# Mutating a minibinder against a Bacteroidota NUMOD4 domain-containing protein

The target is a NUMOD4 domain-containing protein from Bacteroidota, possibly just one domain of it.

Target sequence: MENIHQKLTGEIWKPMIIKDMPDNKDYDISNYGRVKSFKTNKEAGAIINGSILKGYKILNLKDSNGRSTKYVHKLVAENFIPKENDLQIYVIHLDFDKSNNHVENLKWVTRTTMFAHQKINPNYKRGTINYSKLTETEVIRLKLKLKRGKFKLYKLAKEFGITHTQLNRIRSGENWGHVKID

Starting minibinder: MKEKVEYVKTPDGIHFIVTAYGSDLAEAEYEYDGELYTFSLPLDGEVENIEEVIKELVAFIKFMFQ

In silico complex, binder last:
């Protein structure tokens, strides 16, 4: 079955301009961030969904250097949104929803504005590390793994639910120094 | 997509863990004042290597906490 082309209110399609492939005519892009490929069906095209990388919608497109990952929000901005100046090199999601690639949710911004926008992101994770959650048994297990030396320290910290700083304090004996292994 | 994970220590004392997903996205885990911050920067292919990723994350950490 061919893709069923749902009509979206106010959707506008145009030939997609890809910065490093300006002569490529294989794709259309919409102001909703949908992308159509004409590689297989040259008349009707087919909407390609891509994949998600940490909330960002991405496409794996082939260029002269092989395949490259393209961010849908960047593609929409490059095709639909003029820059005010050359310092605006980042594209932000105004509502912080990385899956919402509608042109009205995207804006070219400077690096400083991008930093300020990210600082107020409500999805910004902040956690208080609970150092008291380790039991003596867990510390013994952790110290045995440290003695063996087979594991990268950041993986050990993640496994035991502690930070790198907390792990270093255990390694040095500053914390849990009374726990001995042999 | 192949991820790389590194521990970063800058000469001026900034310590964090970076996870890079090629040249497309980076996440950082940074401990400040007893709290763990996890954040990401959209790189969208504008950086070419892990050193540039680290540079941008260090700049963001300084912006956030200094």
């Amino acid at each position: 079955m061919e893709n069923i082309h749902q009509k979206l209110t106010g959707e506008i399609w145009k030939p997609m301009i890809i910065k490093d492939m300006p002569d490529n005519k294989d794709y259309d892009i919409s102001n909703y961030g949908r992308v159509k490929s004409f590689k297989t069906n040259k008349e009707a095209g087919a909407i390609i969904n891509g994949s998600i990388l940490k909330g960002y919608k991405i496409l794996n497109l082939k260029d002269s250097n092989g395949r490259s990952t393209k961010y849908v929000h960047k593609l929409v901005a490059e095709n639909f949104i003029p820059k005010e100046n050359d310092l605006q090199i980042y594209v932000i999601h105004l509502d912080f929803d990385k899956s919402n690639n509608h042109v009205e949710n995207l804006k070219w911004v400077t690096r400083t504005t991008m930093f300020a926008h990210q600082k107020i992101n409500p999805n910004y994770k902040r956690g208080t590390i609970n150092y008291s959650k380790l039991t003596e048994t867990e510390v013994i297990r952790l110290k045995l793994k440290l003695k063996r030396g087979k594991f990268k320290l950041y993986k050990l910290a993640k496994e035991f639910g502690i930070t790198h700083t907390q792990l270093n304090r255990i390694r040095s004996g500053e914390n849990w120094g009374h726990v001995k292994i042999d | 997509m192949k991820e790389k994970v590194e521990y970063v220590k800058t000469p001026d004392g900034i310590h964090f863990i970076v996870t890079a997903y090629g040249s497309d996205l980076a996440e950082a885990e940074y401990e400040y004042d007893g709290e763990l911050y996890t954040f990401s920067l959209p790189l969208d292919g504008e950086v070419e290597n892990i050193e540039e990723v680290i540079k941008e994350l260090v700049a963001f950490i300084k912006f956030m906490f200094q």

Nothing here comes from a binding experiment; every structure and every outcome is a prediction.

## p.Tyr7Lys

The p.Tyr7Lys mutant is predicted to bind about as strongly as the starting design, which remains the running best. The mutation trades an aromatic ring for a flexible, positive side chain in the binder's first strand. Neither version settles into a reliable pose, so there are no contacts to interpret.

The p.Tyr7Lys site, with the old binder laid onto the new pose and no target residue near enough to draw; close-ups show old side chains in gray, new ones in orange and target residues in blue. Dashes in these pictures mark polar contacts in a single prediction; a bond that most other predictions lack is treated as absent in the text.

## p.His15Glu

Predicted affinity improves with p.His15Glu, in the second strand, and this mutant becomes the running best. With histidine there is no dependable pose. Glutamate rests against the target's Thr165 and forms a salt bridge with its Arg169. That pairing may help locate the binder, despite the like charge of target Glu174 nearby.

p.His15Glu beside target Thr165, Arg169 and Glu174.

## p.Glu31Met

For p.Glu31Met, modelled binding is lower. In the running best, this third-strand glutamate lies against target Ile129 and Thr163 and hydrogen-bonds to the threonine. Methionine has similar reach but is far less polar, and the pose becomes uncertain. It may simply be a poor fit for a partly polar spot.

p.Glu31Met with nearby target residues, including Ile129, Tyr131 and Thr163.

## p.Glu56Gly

======

REQUIREMENT: Where a line of the entries above holds the word "containing", return that line.

RESPONSE FOR THIS EXERCISE:
# Mutating a minibinder against a Bacteroidota NUMOD4 domain-containing protein
The target is a NUMOD4 domain-containing protein from Bacteroidota, possibly just one domain of it.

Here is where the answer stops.